To time the types of garlic that fall into the softneck category, know that they can be ready as early as the beginning of spring. Wait until the top 5 to 6 leaves are still green, and the bottom leaves have turned brown. Then remove them with a garden fork.
Elephant garlic is technically not true garlic, but it is always included with the other types of garlic we’ve discussed so far. Elephant garlic varieties form bulbs with the largest cloves out there. When it comes to elephant varieties, each head of garlic contains no more than 6 cloves each whereas most garlic has 10 to 12 cloves. Each of the elephant garlic cloves is ready to eat after very little cooking. That’s why it’s great garlic to use for spreads. If you need garlic that’s ready quickly, go for elephant. You’ll have your garden fork out for harvesting within 90 days of planting.
If you’re interested in growing garlic purely for the greens, know you can harvest those multiple times in a growing season. However, you must wait for late spring and early summer to do so. That’s because the bulbs need the greens to continue forming up to the harvest. Remember to keep leaves on the plant if you don’t want to harvest bulbs at the same time.
You may experience issues that limit the growth of your garlic bulbs and delay your harvest. This section will cover those factors and what you can do to limit them at the time of planting.

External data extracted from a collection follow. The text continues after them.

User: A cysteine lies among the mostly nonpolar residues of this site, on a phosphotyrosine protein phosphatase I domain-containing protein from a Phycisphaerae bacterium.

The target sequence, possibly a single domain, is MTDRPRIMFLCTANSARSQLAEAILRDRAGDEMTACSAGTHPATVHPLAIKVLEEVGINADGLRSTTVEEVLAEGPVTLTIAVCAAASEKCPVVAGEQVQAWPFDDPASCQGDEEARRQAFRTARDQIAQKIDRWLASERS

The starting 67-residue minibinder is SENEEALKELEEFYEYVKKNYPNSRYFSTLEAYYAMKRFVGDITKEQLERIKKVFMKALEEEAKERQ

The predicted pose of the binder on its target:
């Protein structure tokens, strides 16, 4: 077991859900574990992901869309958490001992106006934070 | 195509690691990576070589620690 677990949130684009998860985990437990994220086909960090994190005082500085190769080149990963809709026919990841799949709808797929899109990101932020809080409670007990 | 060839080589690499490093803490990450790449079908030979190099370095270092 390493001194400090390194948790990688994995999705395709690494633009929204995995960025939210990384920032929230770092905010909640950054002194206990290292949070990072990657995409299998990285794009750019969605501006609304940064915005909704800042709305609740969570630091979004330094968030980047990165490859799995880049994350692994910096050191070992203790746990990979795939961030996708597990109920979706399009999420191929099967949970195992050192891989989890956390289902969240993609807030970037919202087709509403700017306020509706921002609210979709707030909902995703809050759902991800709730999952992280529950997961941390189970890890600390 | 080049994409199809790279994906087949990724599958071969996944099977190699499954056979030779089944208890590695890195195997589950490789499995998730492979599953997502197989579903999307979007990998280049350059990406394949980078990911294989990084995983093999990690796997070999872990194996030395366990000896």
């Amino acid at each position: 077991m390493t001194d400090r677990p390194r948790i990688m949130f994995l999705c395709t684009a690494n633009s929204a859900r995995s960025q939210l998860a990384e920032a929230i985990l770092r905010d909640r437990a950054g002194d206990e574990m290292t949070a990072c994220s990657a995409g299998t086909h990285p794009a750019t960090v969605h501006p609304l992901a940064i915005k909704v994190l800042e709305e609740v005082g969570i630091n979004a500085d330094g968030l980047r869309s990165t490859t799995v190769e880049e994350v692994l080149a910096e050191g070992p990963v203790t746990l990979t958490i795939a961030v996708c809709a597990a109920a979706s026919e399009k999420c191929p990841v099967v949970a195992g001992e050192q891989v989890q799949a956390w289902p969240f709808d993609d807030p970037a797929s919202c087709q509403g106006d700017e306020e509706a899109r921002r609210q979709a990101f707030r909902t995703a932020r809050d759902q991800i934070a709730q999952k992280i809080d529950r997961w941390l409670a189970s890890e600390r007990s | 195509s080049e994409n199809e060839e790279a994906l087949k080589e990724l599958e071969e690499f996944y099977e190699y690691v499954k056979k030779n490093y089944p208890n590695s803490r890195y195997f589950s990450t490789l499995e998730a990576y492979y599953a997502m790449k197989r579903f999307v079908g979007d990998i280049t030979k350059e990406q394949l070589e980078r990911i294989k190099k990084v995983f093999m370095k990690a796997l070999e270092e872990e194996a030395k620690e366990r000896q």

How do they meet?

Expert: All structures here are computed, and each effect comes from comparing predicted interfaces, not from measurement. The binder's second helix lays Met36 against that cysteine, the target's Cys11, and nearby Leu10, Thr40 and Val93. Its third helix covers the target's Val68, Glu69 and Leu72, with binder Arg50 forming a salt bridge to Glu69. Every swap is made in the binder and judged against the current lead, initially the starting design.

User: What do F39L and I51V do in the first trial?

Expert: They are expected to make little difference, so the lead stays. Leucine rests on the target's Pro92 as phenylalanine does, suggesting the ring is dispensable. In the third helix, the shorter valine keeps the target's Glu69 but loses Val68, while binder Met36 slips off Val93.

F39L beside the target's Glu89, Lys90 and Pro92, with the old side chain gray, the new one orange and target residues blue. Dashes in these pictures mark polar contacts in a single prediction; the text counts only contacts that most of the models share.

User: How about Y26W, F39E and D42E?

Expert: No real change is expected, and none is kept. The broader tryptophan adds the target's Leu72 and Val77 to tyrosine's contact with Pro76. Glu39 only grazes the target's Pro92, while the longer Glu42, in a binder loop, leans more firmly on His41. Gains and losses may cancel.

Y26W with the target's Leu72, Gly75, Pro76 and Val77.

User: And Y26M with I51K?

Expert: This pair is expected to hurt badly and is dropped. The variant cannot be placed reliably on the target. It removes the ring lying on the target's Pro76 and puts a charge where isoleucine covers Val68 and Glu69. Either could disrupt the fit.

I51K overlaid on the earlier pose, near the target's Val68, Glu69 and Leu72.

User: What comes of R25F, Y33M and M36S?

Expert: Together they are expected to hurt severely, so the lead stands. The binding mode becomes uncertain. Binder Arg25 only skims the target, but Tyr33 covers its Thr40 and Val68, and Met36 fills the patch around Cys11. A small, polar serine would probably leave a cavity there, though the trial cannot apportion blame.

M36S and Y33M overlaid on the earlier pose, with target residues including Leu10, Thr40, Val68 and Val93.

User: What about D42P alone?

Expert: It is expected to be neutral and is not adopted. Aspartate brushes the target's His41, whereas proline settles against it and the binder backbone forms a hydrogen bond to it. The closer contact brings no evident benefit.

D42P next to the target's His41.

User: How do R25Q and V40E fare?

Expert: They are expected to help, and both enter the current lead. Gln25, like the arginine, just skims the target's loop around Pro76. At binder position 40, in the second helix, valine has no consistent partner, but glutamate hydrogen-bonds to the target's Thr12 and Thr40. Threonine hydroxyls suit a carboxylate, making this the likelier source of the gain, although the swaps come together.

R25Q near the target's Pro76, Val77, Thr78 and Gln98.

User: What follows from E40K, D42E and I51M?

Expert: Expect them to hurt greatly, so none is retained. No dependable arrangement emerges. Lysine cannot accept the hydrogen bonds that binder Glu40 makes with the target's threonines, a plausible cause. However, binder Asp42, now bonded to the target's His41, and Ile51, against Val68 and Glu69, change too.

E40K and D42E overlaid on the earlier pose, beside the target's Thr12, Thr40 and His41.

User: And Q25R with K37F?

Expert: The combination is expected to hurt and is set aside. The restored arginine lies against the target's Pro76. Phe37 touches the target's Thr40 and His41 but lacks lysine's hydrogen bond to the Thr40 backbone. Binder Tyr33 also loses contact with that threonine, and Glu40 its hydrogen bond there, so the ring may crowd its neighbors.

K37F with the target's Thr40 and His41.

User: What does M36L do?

Because garlic requires lots of water to grow, you’ll need to keep the garden soil moist throughout the growing process. Most often, failed harvests are due to dry soil. Especially if you’re growing in full sun, consistent monitoring of the water content in the soil is important. But you don’t want to go overboard with water. That can cause bulb rot. Here is where the growing medium comes in. Amendment mixtures of garden compost, well-rotted steer manure, and sand will promote moisture, but also assist with drainage. An addition of 2 tablespoons of 5-10-10 fish meal gives the bulbs the nutrition they need. And mulching with pine needles helps the soil retain moisture even in direct sunlight. Keep this in mind when preparing your site.
Onion maggots don’t do much damage to a harvest at first, but after a few generations, they can cause up to 50% yield loss. They feed on the garlic seedlings at first, and then on expanding bulbs in the 2nd and 3rd generations. Insecticides applied to the growing area before planting will assist in removing the threat of onion maggots. Spinosads applied to seeds will also prevent them. Maggot flies are the same pests as onion maggots but in their adult form. Prevention methods for controlling them are cultural. Rotate your garlic crops to prevent them. This also prevents wearing out the soil in the process of growing delicious garlic bulbs.
Dry bulb mites also feed on garlic and reduce yields, delaying your harvest. They are part of the same class as ticks and mites. They overwinter inside stored cloves and affected plants become stunted. Females lay eggs on garlic leaves that hatch releasing hundreds of larva who flock to bulbs to eat. Crop rotation will keep your garlic producing at a normal rate, and prevent these mites. Hot water treatments of garlic seeds keep them away as well. Neem sprayed on non-flowering plants will keep the mites from laying eggs on your leaves altogether.
Consider these when gardening to ensure you have a timely and plentiful garlic harvest.
Frequently Asked Questions
Q: How do you know when garlic is ready to harvest?
A: It depends on the type you’re growing. See above!
Q: What is the best month to plant garlic?
A: Most garlic does best when planted in late summer to early fall. However, you can plant some varieties in spring as well.
Q: How long does garlic take to sprout?
A: Cloves sprout within 4 to 8 weeks. Bulbils take 8 to 9 months.